Voice-mail's Slow Death

I actually have a voice-mail message that says "I don't check my voicemail".

Which makes getting this article on PopMatters easy:

But on this subject of voice mail, I’m completely in sync with the techno-optimists who regard change as inherently positive. If you yearn for voice mail these days, you are hopelessly nostalgic for something that was actually detrimental and inefficient. I’m almost to the point where I have a revolutionary fervor about eradicating voice mail, and regarded it as somewhat treasonous when someone leaves me one or checks their own, thereby encouraging the continued exchange of information by that moribund medium.

My emphasis.

I am wondering if you all are actually using voicemail at school. Is there a reason we are paying for this silliness?

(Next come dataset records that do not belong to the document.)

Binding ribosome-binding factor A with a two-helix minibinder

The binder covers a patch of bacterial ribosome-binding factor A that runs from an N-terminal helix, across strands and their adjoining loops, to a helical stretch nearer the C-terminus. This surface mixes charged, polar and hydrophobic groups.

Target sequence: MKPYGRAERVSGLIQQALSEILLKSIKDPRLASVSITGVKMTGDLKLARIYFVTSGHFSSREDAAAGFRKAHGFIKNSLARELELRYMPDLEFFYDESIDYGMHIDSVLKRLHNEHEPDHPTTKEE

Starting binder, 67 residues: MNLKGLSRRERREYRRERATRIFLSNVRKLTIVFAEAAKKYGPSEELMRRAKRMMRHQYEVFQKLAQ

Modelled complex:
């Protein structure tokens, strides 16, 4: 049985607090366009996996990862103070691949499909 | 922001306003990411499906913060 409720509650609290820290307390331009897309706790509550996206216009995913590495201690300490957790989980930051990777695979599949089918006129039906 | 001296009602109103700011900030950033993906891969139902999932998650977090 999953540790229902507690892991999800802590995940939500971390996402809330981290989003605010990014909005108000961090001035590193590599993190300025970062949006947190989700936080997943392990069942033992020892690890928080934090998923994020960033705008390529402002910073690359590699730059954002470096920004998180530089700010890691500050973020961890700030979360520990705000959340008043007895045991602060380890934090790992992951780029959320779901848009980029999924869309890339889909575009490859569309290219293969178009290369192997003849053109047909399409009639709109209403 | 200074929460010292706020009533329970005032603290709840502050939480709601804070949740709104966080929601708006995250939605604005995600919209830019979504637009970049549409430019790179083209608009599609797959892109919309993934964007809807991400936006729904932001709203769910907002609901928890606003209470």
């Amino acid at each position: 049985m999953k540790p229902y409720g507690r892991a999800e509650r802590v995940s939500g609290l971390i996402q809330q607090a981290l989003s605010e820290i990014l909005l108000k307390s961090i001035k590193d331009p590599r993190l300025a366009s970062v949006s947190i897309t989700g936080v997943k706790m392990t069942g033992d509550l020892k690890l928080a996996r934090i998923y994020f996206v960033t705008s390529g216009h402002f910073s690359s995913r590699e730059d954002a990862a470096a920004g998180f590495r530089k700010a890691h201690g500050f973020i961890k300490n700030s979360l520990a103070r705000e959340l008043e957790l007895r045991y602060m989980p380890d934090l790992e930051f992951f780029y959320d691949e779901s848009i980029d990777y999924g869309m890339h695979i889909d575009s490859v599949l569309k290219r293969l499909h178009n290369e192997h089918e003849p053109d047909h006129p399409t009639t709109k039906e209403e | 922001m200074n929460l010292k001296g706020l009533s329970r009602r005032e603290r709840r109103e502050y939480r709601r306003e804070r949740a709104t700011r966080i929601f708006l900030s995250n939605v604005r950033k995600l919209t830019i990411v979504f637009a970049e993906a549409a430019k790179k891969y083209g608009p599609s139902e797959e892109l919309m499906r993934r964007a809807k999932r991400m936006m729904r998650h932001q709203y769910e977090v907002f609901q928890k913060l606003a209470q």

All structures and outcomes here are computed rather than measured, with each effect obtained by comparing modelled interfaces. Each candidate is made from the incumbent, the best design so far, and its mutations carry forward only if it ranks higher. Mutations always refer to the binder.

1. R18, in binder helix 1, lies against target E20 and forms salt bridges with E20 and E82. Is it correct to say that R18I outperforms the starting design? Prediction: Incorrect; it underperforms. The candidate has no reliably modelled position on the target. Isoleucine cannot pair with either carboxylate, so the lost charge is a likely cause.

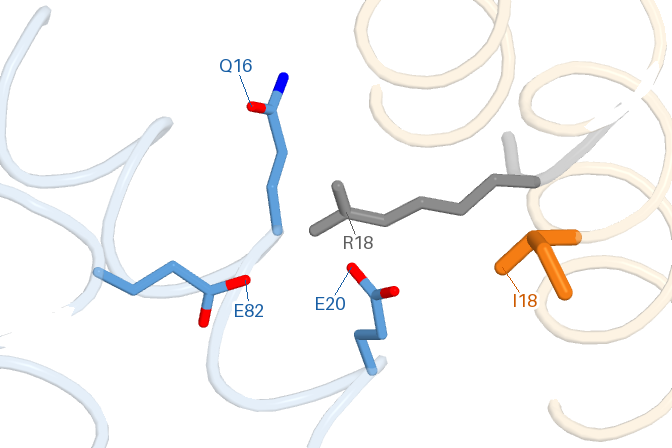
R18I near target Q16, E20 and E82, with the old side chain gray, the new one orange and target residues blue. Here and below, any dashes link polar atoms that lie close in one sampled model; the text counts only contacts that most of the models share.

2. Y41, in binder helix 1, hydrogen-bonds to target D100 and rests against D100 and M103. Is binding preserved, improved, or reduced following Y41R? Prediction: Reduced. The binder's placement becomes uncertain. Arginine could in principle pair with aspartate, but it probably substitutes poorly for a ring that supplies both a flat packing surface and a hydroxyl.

  1. I am a 29-year-old teacher who hates her voicemail -- I tell the students and parents at the beginning of the year to email me if they really need me. It will take the turnover of labor to Gen X/Y before voicemail will be dumped, though, I think. The older teachers in my building, even the tech-savvy ones, still cling to that voicemail. . .

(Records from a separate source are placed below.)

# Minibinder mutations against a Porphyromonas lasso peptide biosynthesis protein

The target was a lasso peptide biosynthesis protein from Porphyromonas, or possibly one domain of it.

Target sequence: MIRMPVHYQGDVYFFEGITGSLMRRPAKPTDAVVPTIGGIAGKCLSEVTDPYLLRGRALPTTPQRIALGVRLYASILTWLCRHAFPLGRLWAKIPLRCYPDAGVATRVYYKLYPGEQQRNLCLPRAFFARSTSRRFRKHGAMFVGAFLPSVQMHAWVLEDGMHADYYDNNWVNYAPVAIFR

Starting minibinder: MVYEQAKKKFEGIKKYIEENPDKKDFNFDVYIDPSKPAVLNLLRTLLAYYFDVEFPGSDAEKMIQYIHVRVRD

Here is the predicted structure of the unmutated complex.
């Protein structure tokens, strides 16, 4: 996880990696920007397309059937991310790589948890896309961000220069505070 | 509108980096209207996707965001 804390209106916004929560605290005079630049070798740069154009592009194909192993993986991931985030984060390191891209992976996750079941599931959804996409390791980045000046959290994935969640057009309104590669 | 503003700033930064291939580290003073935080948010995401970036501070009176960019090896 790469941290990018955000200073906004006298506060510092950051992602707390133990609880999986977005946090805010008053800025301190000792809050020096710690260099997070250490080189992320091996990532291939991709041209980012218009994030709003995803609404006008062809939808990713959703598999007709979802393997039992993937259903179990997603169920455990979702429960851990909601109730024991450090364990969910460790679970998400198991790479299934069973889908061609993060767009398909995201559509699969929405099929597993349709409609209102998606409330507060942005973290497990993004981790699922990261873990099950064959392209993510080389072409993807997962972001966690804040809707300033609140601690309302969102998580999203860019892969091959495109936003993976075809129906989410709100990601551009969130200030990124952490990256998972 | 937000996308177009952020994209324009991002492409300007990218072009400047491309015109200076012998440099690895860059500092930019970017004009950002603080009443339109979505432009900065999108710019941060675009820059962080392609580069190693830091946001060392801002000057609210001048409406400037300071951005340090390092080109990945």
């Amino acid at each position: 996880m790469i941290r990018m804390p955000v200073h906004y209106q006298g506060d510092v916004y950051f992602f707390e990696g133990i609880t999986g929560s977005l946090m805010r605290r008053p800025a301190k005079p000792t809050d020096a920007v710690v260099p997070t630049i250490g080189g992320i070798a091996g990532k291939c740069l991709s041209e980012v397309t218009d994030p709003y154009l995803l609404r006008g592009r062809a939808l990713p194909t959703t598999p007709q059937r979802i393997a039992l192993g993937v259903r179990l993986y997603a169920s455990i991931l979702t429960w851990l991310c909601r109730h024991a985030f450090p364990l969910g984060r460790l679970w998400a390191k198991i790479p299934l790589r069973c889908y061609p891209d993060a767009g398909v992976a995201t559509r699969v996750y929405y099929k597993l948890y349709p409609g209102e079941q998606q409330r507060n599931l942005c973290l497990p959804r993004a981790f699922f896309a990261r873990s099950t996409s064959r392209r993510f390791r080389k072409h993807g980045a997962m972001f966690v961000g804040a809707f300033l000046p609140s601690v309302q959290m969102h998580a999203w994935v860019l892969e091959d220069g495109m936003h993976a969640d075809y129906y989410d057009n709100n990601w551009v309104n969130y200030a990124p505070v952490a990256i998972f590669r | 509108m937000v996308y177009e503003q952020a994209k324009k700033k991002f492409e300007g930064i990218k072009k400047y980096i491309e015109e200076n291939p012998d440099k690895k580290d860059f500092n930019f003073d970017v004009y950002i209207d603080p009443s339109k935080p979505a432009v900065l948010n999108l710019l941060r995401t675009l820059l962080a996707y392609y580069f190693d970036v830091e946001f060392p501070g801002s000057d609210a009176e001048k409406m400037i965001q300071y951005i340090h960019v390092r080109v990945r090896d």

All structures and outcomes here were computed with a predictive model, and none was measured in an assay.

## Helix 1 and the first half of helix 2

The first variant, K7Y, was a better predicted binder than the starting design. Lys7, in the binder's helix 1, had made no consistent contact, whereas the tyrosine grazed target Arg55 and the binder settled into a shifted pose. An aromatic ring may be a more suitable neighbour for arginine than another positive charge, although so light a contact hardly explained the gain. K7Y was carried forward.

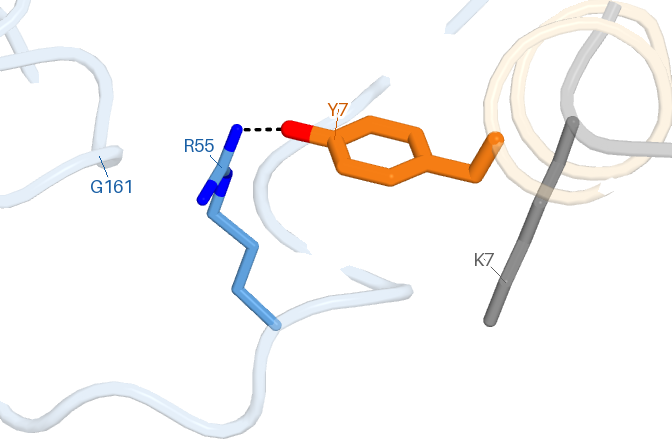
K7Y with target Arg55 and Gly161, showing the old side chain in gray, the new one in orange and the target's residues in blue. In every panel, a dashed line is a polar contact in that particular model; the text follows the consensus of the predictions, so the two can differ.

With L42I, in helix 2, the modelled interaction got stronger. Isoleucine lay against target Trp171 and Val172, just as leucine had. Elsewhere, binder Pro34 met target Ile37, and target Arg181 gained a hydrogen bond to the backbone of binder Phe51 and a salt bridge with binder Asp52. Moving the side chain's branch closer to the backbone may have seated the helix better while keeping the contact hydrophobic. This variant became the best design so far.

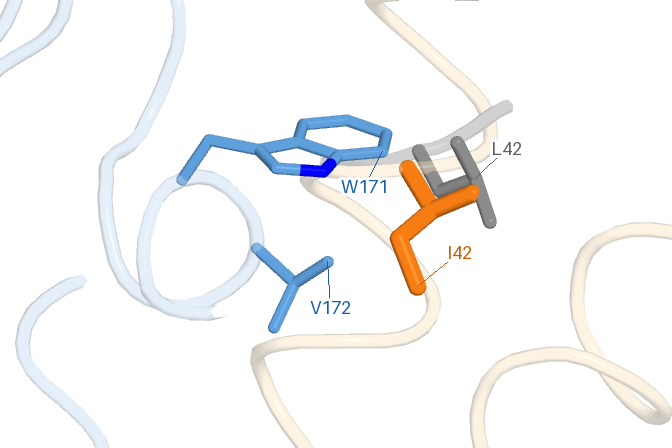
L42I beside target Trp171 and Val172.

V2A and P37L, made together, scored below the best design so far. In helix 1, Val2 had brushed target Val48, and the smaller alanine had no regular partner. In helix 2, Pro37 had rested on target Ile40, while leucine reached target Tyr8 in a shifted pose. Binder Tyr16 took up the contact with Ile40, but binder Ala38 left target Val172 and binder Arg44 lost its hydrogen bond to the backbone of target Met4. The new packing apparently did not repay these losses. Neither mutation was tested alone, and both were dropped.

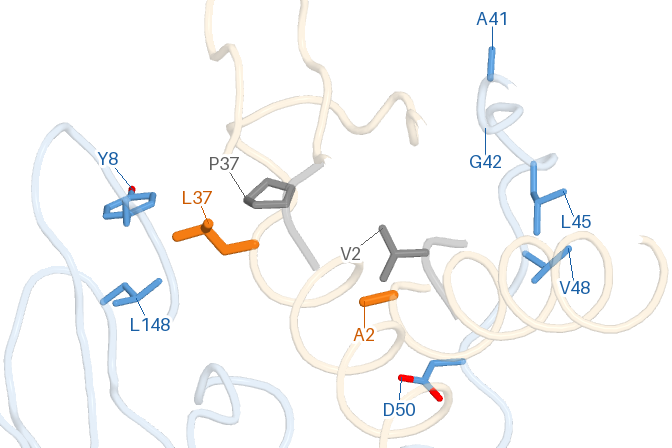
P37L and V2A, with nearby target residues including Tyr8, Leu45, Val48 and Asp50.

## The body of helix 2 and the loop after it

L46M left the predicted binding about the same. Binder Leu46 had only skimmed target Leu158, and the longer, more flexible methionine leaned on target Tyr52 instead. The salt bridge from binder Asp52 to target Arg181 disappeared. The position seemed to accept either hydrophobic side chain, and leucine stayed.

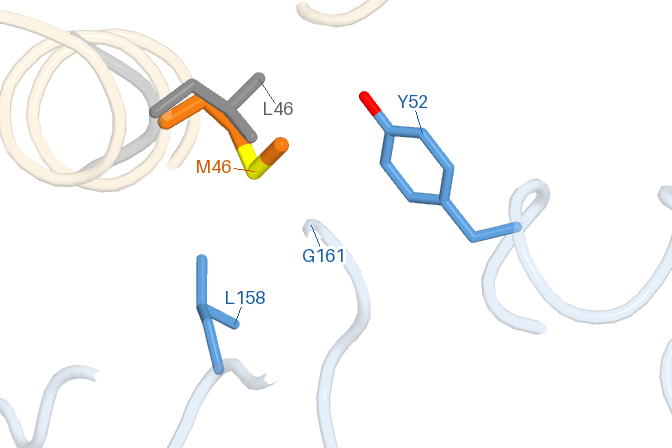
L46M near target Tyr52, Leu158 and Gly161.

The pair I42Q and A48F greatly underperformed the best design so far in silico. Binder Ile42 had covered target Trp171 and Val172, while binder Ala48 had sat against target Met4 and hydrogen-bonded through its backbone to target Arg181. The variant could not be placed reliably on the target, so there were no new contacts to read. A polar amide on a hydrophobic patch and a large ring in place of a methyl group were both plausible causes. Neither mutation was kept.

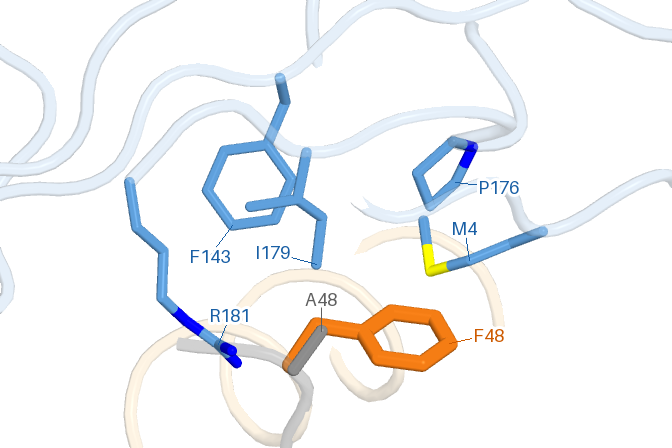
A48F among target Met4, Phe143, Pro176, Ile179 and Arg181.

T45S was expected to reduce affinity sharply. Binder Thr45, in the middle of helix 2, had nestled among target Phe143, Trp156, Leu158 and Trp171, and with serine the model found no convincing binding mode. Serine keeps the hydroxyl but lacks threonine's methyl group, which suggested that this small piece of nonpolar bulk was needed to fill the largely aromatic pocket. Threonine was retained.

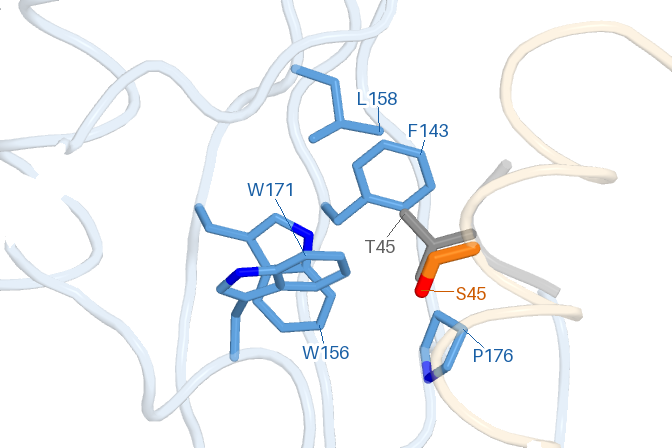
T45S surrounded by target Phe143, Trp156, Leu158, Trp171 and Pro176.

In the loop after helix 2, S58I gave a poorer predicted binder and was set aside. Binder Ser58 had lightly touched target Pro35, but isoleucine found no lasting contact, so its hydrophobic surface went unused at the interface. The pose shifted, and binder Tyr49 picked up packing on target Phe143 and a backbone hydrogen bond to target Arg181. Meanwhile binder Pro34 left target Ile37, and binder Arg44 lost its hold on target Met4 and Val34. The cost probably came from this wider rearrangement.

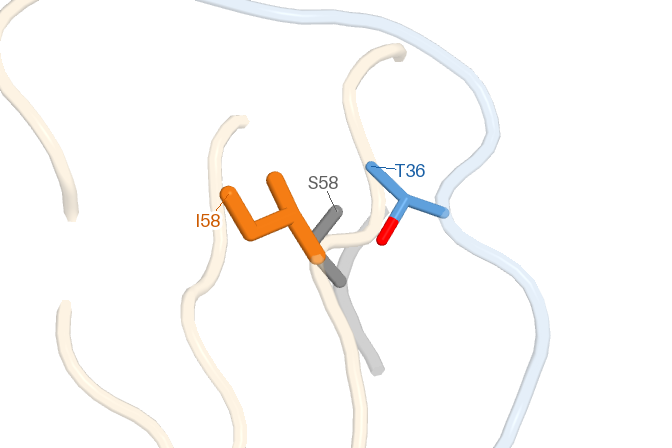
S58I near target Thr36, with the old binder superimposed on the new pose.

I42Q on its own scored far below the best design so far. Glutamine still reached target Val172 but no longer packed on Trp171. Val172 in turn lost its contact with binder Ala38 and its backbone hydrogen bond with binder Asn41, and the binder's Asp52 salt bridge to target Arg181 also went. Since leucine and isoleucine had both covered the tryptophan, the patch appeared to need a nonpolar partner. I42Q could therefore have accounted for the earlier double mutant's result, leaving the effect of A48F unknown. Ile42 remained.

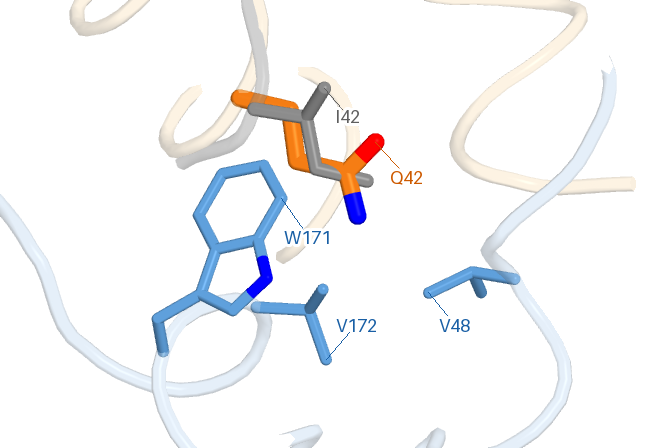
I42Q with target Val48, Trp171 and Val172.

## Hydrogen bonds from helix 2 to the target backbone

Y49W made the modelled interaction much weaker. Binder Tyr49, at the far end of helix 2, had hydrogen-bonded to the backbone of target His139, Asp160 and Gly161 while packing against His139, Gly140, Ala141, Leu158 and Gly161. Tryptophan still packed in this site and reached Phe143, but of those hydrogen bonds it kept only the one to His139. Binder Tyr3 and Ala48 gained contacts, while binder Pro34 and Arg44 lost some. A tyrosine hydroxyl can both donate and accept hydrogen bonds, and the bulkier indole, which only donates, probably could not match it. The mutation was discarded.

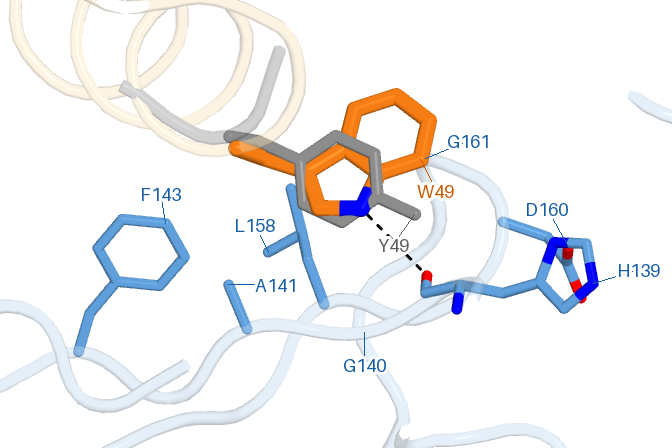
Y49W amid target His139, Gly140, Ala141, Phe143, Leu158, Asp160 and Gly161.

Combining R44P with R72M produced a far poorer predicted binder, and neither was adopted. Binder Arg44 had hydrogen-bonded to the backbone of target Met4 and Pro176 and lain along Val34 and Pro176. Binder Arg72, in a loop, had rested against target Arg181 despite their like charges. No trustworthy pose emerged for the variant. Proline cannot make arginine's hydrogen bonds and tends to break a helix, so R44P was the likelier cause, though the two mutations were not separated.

  2. I don't understand this post. Are you saying that we should all communicate electronically? Goodbye to letters and phone calls and hello to only emails and tweets? Whoa. I'll pass.

  3. I WISH my school had a voicemail system. Although e-mail is convenient, it doesn't replace interaction with parents, on several levels. First, one minute of speech is roughly equivalent to one page of text, so logically, I could get more done in 3 minutes than with a standard 5 paragraph essay. Second, e-mails take time, back and forth. Again, all that back and forth can be discussed within 3 minutes. Third, speaking to a real person about real problems...sometimes, the parents just don't know what else to do! Their desperation, wanted help, just hearing a live person on the other end of the line helps.

    And lastly...perhaps you don't have to deal with this, but I need to 1) speak multiple languages, to barely literate parents and 2) convince them the parents on the other end of the line that I can actually speak English (see my last name). There's no way that I can do that outside of a phone call or meeting them in person, with a translator.

    It's NOT hopelessly nostalgic. We need to do what we need to do to meet the needs of our students. We also have to do what we need to do to meet the needs of our community.